Extracted records:
____________
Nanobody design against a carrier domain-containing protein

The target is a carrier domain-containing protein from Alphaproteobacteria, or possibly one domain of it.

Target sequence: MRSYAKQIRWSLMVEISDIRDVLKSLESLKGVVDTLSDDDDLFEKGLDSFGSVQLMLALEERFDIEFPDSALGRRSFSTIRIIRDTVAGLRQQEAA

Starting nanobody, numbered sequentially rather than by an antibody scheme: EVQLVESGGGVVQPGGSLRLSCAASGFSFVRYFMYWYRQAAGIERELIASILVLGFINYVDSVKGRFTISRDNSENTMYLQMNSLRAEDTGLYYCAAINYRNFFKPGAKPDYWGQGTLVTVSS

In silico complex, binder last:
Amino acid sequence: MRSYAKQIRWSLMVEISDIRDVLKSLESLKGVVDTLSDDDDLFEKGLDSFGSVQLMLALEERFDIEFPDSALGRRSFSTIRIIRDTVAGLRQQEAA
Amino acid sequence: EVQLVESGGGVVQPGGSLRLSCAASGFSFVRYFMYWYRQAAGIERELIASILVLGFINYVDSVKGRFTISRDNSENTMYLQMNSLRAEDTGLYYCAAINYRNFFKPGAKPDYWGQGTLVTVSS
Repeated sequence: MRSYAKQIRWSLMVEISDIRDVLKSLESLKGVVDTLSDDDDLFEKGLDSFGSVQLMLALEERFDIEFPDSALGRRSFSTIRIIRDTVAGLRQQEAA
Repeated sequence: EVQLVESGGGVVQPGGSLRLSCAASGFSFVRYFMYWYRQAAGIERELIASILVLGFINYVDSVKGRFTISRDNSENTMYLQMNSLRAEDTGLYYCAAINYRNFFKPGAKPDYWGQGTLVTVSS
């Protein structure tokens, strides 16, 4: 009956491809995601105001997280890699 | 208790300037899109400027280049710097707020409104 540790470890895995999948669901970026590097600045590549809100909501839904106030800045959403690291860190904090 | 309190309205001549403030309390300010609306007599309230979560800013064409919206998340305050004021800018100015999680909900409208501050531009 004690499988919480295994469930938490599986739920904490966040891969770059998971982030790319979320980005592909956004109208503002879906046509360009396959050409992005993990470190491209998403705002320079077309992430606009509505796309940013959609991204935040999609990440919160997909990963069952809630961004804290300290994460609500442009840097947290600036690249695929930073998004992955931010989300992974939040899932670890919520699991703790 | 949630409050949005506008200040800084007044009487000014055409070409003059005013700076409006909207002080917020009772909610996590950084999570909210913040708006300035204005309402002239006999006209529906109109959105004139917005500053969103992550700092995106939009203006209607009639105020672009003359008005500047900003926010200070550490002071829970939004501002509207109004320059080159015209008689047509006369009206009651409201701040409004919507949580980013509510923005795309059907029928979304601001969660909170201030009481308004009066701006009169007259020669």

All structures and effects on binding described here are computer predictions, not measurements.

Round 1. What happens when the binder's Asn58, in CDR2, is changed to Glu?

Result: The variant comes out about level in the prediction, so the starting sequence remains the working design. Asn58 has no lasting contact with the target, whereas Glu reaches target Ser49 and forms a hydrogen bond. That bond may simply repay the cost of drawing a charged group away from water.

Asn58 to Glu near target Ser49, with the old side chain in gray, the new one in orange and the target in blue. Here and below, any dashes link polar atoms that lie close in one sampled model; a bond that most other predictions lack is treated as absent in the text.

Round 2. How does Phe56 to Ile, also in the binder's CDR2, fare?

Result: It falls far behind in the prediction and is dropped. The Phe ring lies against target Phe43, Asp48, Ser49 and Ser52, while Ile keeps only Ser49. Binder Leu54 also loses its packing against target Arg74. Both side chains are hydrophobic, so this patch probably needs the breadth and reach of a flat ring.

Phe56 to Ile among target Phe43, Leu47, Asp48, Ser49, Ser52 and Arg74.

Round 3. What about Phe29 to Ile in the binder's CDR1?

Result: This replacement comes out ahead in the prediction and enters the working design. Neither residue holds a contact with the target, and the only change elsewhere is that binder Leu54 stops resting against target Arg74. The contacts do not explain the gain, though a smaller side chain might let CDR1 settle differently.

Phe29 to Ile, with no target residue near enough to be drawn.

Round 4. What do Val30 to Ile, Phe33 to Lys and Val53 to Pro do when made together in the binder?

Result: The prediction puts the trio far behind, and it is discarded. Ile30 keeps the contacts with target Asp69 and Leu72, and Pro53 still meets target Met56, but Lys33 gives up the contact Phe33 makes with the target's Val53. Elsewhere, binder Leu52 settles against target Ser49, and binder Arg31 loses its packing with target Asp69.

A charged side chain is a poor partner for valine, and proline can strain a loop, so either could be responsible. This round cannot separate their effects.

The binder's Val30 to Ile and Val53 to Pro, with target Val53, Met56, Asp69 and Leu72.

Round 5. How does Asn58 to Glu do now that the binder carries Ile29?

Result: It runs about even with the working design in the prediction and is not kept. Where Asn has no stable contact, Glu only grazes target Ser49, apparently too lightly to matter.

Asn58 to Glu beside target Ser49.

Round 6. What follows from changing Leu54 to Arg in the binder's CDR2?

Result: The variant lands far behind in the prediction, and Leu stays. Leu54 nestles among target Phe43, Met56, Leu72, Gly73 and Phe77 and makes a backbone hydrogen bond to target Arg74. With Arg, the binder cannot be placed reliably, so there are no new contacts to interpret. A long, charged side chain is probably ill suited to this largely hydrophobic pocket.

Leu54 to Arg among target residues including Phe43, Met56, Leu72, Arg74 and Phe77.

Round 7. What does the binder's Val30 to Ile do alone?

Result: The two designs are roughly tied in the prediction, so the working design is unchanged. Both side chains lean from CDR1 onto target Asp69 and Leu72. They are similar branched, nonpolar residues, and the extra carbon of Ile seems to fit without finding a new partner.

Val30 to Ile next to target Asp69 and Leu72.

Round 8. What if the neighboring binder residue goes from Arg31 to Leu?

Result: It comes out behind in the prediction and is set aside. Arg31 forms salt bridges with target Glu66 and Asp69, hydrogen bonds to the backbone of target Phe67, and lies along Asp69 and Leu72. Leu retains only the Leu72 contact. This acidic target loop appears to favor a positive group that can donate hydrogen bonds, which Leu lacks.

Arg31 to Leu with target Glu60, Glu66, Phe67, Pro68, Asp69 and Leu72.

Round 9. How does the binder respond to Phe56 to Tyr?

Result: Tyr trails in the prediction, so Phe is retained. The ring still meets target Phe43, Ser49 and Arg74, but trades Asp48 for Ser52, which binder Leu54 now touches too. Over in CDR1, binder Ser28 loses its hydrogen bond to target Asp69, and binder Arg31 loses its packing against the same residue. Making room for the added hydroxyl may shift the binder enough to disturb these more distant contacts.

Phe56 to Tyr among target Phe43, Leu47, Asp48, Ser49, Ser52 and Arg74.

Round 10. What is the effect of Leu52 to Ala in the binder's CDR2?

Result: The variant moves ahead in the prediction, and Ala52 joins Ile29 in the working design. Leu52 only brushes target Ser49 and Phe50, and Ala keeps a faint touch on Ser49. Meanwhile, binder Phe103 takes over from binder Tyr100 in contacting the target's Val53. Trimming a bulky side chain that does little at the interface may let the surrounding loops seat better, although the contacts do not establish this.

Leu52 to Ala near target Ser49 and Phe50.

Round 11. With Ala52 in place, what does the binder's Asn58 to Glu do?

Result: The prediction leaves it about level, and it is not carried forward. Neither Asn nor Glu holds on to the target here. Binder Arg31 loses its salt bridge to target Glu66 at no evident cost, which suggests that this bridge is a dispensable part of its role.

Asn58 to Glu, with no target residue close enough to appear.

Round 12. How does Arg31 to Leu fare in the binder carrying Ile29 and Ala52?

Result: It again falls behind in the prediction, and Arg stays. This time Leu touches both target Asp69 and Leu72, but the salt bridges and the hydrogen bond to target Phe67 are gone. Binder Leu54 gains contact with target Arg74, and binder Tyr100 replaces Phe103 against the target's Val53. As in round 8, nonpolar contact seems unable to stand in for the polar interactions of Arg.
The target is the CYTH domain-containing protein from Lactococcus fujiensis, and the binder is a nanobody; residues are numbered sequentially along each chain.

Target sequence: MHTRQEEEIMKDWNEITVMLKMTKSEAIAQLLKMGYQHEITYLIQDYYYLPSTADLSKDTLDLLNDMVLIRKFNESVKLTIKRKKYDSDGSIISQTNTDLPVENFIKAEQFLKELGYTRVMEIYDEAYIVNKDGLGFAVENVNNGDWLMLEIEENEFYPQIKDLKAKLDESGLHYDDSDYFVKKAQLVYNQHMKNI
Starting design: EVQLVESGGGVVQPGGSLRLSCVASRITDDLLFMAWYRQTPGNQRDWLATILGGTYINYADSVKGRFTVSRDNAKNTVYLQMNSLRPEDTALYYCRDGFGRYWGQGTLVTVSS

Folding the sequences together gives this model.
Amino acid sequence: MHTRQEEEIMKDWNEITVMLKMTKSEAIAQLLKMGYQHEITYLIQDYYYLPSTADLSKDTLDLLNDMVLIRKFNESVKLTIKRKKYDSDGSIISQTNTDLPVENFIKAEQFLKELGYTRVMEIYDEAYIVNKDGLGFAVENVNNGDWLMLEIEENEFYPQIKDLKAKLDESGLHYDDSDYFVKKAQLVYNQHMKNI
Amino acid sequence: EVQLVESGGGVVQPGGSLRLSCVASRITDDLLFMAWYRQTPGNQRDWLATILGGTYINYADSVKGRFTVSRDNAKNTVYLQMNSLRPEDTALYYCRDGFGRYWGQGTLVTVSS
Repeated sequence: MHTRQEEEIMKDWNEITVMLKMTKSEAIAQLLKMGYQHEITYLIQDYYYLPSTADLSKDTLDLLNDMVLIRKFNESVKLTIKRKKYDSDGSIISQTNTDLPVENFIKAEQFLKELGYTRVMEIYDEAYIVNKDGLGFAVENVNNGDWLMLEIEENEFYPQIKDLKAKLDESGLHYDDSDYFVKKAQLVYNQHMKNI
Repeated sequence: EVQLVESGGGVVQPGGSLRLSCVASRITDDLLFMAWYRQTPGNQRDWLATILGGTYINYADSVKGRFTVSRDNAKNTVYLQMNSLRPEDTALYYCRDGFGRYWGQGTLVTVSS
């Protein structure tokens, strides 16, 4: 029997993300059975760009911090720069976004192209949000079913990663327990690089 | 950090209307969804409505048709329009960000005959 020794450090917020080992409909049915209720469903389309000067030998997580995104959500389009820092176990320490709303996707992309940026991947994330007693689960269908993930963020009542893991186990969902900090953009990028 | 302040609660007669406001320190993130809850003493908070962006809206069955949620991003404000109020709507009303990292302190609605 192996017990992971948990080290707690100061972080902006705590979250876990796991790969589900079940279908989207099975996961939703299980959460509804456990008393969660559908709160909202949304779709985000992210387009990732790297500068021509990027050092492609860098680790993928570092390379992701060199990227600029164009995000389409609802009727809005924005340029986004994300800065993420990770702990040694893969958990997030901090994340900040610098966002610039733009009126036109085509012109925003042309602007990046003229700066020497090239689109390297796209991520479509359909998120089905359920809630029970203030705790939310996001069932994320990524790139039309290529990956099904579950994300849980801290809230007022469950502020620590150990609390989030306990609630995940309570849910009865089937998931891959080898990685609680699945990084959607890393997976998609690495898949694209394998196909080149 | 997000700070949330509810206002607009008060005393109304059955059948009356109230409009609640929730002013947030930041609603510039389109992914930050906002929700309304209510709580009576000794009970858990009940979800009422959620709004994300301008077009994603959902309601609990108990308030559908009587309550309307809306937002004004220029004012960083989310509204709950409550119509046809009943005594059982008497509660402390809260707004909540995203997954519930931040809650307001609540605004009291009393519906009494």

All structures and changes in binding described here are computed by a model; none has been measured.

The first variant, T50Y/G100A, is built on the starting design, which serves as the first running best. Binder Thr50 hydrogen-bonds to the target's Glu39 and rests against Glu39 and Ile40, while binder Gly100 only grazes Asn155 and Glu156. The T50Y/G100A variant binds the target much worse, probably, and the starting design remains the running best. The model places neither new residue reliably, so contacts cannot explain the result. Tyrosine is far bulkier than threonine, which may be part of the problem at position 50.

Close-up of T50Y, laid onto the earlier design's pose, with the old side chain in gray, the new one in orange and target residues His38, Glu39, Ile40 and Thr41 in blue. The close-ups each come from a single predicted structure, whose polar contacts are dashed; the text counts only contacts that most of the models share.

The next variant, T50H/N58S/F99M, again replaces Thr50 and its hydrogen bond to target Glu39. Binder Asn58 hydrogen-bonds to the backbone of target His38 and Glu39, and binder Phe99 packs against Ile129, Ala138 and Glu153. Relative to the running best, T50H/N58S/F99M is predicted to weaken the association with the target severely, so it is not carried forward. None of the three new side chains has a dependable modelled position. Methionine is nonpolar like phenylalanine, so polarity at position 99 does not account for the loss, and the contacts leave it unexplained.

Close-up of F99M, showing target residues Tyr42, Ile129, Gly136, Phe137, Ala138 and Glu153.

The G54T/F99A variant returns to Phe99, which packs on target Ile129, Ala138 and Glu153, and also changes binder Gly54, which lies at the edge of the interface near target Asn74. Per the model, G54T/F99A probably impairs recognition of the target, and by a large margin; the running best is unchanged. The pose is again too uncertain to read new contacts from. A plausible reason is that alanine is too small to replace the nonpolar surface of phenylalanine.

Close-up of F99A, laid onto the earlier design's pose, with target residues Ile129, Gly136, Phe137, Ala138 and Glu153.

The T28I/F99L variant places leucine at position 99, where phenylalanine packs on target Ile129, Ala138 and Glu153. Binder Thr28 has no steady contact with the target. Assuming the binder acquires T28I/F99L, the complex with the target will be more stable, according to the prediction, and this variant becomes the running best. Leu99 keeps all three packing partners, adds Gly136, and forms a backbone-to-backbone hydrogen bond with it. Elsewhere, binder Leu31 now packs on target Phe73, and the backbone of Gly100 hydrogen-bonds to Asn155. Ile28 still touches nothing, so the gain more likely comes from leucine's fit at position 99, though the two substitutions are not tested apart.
____________
YOUR ASSIGNMENT:
Report, from the entries above, each line where "text" is found.

TASK OUTPUT:
Asn58 to Glu near target Ser49, with the old side chain in gray, the new one in orange and the target in blue. Here and below, any dashes link polar atoms that lie close in one sampled model; a bond that most other predictions lack is treated as absent in the text.
Close-up of T50Y, laid onto the earlier design's pose, with the old side chain in gray, the new one in orange and target residues His38, Glu39, Ile40 and Thr41 in blue. The close-ups each come from a single predicted structure, whose polar contacts are dashed; the text counts only contacts that most of the models share.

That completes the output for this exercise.